或者該說,殘耳軍團不曾真正的對哪國去發動攻擊,或者去佔領哪國領土。
他們都只是自我防衛而已,一直都是。
可是昆諾的群眾,卻這樣咒罵夏佐,那個年僅十七的少年。
維持互相依靠的姿態,甲板上的維拉與夏佐,繼續沿著甲板扶手移動,往下觀看。
好像快下雨了,因為即使在飛艦這樣不高的高度,也可以看見濃厚雲層對他們湧來,寒冷溼涼大霧一般。
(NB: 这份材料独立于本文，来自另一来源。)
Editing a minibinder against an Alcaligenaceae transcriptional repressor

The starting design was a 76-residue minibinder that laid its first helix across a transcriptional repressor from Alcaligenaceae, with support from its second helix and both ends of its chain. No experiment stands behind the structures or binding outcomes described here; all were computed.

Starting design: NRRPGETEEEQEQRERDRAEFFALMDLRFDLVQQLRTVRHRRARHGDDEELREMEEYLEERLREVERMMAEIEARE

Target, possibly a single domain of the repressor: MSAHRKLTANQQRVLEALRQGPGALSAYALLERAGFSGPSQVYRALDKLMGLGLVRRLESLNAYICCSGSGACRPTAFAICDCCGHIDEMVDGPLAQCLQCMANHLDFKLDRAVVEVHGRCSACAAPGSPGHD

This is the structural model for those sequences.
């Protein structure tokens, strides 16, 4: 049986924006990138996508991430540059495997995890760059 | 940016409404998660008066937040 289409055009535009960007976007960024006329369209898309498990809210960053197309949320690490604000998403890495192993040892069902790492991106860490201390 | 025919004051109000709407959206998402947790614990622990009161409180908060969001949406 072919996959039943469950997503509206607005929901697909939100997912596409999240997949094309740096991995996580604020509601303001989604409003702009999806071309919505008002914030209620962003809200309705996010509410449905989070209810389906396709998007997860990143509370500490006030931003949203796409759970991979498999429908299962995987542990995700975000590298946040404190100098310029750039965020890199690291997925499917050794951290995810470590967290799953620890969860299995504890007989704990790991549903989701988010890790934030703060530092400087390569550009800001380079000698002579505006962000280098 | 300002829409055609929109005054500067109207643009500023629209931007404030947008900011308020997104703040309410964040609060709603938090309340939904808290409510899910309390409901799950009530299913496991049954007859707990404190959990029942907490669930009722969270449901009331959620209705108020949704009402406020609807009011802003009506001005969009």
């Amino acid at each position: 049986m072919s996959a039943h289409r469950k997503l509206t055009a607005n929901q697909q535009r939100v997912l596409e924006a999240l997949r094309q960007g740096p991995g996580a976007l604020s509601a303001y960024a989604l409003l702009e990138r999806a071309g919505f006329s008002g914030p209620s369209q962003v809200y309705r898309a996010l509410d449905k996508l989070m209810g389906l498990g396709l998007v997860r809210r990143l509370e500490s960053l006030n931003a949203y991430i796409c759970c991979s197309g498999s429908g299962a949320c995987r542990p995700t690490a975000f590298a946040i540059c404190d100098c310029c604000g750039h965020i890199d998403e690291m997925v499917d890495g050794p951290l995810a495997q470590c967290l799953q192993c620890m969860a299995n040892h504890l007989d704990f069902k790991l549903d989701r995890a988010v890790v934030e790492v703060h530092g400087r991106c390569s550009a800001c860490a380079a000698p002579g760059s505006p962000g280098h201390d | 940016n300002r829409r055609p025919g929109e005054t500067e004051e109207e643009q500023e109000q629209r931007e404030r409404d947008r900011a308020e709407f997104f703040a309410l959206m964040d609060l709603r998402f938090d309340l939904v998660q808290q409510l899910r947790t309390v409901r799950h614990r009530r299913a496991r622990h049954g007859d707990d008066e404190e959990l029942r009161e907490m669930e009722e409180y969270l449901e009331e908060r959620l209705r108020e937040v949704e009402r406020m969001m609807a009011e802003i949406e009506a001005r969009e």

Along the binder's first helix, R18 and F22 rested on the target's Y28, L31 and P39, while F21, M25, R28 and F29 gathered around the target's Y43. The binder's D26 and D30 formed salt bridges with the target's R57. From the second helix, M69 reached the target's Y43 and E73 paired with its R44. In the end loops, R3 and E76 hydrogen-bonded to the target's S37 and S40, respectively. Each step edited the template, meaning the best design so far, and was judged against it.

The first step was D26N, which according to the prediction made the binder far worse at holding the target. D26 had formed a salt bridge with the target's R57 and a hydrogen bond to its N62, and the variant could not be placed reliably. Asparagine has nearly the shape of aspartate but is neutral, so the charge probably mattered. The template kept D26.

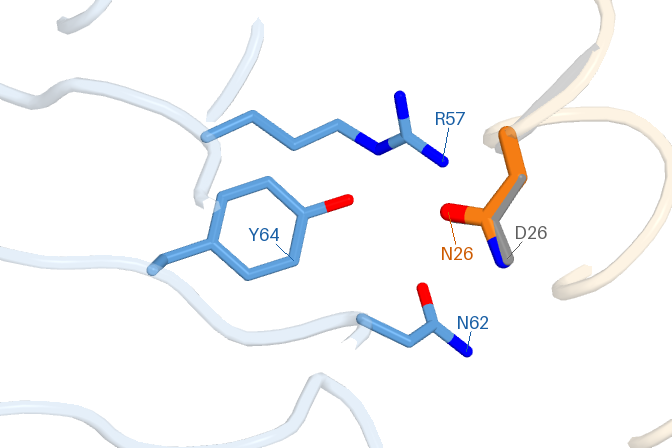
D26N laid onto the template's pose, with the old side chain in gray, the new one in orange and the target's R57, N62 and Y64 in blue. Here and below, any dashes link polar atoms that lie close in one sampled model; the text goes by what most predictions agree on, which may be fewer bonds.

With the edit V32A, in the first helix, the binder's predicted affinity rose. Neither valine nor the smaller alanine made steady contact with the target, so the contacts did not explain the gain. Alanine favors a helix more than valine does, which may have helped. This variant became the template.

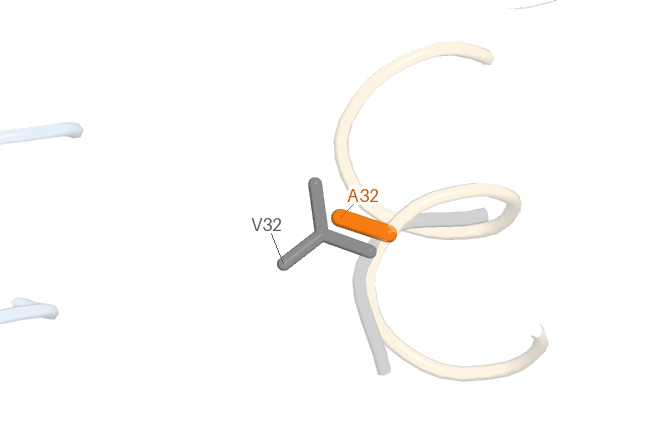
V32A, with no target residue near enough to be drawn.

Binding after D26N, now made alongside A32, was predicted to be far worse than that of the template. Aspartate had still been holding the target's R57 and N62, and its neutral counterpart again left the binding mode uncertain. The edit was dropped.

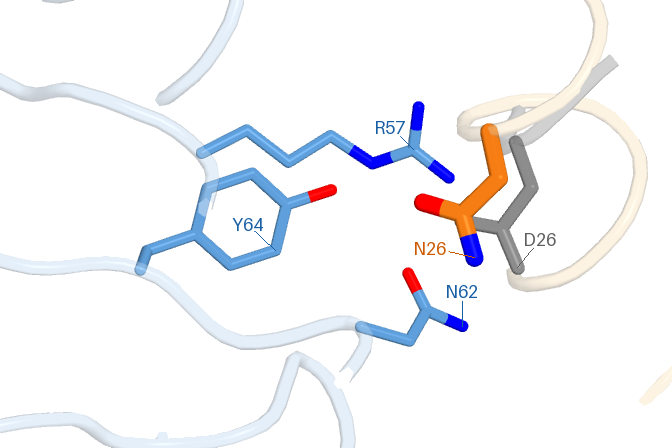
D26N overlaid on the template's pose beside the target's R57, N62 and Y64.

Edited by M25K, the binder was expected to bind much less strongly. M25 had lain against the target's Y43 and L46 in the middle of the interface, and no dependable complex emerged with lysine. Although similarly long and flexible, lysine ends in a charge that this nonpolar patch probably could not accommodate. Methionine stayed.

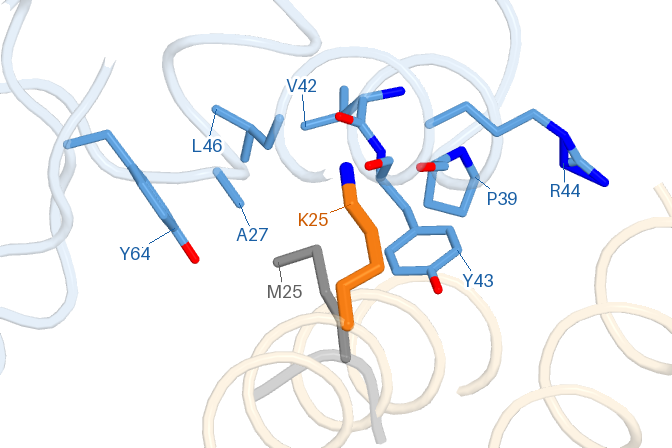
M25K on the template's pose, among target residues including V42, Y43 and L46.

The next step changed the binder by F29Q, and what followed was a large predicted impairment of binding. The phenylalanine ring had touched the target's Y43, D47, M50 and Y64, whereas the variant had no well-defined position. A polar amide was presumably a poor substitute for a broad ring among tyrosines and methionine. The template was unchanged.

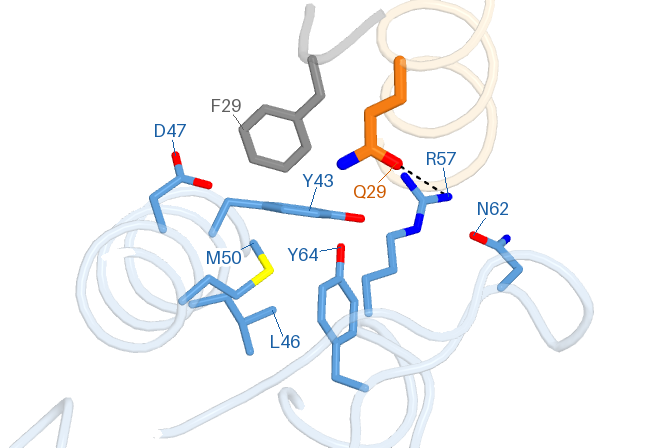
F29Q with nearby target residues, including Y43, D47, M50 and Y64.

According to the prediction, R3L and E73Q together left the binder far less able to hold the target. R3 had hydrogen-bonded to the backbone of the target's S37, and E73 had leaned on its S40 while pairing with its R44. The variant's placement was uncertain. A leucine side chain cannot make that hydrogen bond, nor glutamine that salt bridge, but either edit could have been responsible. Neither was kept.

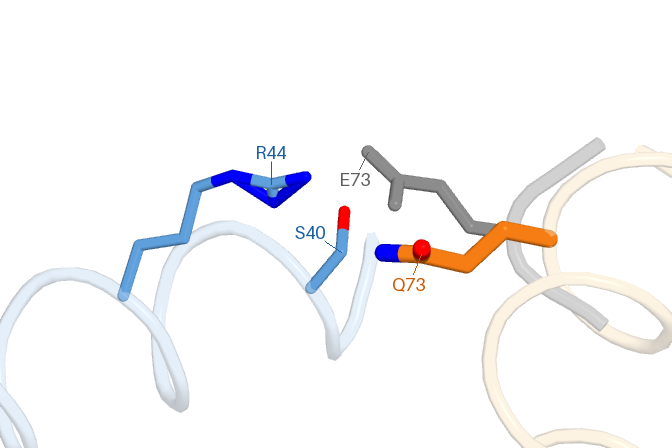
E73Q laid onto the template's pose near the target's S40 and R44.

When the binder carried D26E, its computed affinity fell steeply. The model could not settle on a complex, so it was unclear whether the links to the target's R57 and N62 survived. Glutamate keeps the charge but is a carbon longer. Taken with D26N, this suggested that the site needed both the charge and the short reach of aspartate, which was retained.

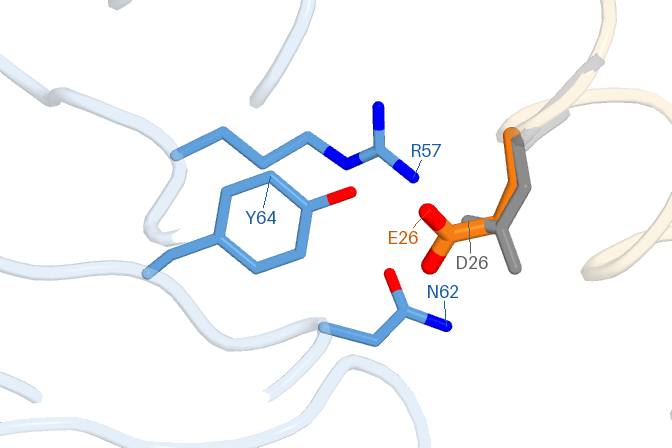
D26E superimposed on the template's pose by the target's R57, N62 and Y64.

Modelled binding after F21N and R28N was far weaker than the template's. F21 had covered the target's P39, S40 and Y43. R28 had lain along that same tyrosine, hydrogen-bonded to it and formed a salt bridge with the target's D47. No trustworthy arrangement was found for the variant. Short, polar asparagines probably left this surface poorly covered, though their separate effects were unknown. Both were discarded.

看著這樣的飛艦與自身制服,維拉捉著扶手,縮在夏佐懷裡。
她還想著人群的那些嗡嗡耳語。
“我國的鬥師!鬥師!”
剛開始他們是這樣敬畏呼喚,然後又一個個伸出他們的手指,改變了語調。
“殘耳!普卡其的殘耳!”
有著無上榮耀的昆諾帝國鬥師,和普卡其殘耳軍團餘黨。
她與夏佐,到底是算是哪一個呢?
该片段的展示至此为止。